#### [What the exercise asks]
Find the word "tail" in the data. Return every line where it appears.

#### [Data]
-=-=-=-=-

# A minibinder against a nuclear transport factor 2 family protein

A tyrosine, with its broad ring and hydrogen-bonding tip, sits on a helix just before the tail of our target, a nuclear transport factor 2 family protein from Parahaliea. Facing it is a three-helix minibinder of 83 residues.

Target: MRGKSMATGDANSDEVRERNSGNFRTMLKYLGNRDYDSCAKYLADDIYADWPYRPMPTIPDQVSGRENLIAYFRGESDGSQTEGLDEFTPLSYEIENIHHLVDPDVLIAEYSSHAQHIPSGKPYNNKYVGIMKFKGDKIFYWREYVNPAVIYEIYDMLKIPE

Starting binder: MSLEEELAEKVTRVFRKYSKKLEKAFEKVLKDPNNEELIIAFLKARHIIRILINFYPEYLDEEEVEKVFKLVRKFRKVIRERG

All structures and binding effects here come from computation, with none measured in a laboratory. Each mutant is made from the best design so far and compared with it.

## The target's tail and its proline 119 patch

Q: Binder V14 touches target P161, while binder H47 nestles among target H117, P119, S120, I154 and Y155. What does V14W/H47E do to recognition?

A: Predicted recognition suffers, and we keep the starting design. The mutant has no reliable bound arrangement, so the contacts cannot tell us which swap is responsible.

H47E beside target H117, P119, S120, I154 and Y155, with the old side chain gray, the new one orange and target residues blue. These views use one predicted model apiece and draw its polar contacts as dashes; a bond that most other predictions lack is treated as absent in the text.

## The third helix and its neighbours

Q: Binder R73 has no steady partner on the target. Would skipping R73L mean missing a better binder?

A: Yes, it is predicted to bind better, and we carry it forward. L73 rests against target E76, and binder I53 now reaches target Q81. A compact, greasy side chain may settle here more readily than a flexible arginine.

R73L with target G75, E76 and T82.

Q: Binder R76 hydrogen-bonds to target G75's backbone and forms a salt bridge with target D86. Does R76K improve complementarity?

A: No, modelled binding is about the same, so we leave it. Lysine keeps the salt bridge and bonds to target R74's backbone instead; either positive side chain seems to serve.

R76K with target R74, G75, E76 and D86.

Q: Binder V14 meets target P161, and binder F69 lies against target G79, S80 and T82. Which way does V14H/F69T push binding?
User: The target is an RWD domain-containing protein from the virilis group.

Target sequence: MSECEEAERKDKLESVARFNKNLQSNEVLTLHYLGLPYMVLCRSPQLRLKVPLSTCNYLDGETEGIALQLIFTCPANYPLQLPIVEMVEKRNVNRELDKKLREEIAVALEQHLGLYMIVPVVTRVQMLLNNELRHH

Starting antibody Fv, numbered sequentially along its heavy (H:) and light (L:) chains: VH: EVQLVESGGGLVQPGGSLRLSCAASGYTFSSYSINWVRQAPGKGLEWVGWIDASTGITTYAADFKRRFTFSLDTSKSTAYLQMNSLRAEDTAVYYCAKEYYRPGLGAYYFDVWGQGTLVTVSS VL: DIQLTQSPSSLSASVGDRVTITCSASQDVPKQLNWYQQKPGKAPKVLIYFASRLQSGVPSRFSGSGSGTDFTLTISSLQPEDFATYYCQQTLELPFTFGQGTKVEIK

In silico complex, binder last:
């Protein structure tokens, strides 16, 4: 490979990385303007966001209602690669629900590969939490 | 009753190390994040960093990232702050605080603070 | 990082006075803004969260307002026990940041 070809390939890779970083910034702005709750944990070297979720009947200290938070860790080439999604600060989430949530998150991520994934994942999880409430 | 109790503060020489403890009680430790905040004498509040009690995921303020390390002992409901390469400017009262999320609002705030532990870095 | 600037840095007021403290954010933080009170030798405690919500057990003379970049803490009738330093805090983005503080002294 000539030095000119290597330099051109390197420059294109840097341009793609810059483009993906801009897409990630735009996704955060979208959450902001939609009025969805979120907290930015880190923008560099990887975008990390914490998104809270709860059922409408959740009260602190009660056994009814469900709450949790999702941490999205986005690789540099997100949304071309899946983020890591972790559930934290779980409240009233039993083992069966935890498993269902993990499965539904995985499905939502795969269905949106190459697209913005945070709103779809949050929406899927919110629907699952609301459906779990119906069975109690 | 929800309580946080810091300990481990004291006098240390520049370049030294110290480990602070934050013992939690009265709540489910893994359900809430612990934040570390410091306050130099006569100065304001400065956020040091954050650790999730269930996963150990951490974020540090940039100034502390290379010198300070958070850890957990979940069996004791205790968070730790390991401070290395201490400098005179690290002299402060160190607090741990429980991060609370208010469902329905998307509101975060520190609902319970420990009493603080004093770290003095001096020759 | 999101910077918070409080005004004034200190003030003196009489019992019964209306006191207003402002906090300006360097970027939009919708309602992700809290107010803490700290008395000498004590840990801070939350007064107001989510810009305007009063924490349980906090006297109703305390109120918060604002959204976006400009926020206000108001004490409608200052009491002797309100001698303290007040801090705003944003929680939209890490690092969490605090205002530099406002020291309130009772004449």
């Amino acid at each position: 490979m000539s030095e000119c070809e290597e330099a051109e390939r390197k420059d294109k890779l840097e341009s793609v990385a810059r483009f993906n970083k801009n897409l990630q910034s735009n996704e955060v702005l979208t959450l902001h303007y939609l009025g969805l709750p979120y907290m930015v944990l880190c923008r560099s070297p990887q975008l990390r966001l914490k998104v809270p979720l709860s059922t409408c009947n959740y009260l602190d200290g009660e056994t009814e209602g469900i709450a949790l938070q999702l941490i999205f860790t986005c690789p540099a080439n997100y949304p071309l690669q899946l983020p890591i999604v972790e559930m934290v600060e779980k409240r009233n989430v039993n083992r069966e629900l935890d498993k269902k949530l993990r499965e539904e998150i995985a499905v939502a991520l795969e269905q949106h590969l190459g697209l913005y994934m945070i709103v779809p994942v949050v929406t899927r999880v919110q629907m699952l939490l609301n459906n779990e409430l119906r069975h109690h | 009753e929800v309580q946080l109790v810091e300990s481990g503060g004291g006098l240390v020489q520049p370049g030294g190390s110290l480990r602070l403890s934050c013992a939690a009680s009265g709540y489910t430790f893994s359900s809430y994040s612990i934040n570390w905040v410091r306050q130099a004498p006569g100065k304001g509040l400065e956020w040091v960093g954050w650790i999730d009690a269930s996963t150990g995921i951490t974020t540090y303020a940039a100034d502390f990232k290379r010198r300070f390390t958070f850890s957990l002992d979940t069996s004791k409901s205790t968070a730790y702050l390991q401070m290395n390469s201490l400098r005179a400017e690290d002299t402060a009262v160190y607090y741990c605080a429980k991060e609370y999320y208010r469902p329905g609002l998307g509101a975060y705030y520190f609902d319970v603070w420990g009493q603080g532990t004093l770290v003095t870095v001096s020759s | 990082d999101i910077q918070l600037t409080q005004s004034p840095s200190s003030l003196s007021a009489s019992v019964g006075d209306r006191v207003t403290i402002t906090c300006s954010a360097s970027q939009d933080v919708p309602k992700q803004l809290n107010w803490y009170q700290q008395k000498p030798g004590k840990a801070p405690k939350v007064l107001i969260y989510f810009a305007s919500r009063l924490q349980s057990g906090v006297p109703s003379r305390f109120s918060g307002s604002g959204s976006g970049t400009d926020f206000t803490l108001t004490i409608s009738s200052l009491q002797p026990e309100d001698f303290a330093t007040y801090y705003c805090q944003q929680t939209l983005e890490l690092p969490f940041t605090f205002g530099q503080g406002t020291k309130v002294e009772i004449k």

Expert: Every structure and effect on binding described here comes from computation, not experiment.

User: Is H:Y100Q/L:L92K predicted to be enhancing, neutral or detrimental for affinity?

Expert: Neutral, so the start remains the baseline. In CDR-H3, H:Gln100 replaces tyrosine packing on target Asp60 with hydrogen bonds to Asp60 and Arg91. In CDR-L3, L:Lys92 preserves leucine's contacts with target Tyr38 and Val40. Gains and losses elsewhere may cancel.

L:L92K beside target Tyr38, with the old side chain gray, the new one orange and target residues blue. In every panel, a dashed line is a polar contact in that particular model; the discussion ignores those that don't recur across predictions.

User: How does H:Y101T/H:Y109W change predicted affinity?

-=-=-=-=-

#### [Answer box]
A tyrosine, with its broad ring and hydrogen-bonding tip, sits on a helix just before the tail of our target, a nuclear transport factor 2 family protein from Parahaliea. Facing it is a three-helix minibinder of 83 residues.
## The target's tail and its proline 119 patch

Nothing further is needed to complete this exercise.